## [Work instructions]
Transcribe the records below exactly as written, from the opening line through the line that contains "Computed backbone of".

## [Source information]
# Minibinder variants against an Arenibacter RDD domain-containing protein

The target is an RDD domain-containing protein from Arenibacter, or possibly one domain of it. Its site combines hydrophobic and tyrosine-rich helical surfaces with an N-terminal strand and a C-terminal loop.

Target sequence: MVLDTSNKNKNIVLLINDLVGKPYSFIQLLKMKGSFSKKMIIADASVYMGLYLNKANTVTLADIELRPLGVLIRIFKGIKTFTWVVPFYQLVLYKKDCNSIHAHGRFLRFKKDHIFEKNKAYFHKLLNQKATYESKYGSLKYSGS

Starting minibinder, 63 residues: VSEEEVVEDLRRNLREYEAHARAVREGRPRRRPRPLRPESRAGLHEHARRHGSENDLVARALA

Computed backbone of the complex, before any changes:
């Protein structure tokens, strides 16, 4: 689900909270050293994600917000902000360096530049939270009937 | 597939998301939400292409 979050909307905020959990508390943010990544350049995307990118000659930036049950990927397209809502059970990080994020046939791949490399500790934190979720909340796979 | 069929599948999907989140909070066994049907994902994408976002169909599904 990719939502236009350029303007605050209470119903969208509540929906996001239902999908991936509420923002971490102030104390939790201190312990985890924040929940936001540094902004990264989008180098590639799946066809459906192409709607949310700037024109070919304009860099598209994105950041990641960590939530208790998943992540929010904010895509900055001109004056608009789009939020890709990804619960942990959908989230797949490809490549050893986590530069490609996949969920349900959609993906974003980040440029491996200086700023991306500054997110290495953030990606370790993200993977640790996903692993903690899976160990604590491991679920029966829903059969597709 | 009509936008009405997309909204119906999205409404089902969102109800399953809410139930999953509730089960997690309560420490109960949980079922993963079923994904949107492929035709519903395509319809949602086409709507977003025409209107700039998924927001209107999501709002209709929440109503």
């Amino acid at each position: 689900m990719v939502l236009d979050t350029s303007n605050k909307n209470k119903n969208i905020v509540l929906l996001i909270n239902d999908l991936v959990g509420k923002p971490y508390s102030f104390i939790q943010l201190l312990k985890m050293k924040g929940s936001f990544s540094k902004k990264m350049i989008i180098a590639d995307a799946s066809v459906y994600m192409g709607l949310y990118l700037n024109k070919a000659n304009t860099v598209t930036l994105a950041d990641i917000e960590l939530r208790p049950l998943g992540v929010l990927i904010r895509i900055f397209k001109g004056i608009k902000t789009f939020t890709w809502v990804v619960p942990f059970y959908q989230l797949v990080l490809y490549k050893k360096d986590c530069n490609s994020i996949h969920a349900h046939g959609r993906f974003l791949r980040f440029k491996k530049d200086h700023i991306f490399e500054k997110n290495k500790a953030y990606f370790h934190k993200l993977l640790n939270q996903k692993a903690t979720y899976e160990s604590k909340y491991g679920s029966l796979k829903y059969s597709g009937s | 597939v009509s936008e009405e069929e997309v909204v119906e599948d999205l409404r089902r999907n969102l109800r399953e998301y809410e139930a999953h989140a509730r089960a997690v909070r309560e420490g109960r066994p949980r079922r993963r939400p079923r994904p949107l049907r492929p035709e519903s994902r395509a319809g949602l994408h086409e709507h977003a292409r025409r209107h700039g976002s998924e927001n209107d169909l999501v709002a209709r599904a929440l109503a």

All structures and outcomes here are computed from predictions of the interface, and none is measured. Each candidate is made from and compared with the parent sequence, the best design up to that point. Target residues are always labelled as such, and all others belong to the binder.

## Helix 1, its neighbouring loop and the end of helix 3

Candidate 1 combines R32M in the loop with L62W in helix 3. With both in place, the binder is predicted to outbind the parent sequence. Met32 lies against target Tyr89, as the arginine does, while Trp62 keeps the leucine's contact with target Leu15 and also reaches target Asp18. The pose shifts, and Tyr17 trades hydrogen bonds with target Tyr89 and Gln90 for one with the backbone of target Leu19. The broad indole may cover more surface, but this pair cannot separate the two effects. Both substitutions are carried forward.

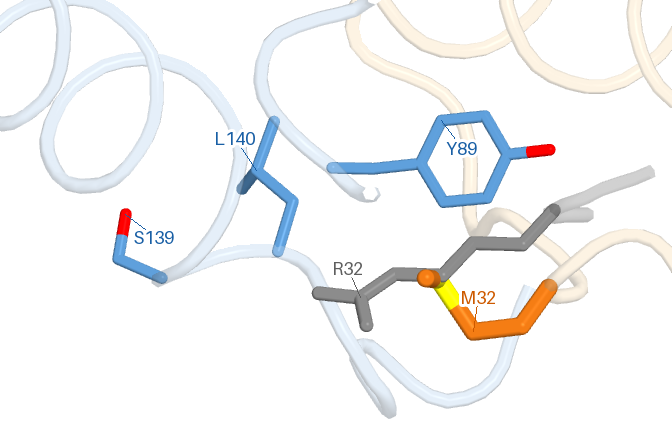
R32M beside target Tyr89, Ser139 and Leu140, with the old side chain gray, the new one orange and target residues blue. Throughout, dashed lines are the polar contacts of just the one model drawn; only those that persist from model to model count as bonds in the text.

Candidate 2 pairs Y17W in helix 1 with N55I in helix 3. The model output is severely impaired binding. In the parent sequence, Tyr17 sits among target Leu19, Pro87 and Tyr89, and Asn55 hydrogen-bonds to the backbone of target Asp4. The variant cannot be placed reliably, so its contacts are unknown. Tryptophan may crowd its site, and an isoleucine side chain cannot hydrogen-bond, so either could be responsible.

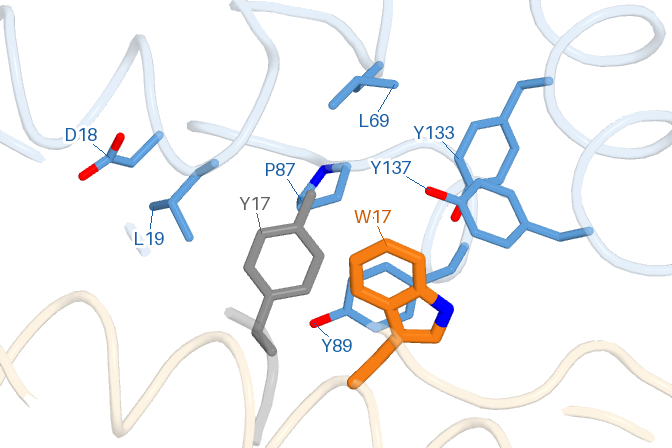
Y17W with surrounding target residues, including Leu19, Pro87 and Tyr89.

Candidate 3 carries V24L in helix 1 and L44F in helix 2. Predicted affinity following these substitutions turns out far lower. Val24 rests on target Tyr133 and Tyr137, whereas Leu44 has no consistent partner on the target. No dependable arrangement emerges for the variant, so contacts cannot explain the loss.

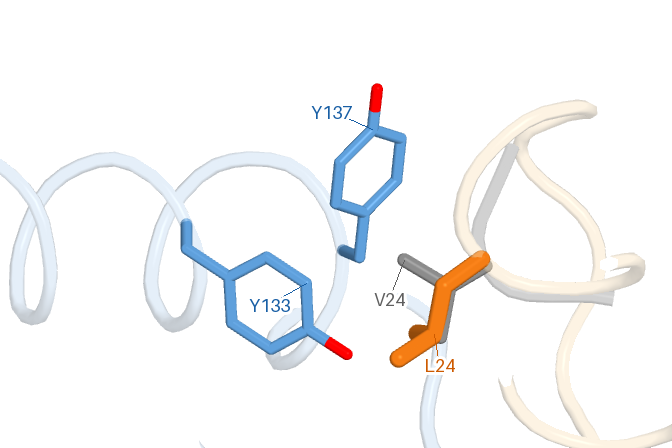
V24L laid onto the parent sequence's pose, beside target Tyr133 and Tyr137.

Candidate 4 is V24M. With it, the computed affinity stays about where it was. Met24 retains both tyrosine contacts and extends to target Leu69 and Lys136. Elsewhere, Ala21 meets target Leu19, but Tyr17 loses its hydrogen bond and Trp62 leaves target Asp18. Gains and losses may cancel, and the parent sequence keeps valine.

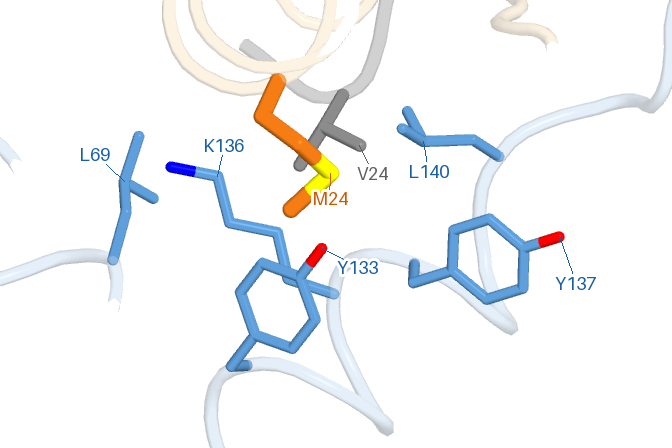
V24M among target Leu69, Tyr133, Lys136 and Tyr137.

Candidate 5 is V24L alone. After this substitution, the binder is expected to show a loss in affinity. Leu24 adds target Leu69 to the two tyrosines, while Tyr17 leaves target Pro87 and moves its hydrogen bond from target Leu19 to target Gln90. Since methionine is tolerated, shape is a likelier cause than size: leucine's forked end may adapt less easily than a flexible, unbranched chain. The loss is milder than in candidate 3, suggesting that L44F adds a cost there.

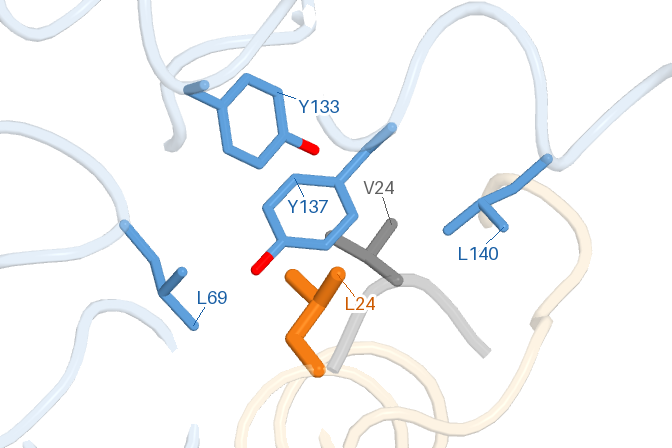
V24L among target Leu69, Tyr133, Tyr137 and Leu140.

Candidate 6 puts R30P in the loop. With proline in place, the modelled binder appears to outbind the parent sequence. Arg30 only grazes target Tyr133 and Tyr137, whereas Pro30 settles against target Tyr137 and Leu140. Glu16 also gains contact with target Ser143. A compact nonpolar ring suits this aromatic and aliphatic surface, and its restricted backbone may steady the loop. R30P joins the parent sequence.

## [Answer section]
# Minibinder variants against an Arenibacter RDD domain-containing protein

The target is an RDD domain-containing protein from Arenibacter, or possibly one domain of it. Its site combines hydrophobic and tyrosine-rich helical surfaces with an N-terminal strand and a C-terminal loop.

Target sequence: MVLDTSNKNKNIVLLINDLVGKPYSFIQLLKMKGSFSKKMIIADASVYMGLYLNKANTVTLADIELRPLGVLIRIFKGIKTFTWVVPFYQLVLYKKDCNSIHAHGRFLRFKKDHIFEKNKAYFHKLLNQKATYESKYGSLKYSGS

Starting minibinder, 63 residues: VSEEEVVEDLRRNLREYEAHARAVREGRPRRRPRPLRPESRAGLHEHARRHGSENDLVARALA

Computed backbone of the complex, before any changes:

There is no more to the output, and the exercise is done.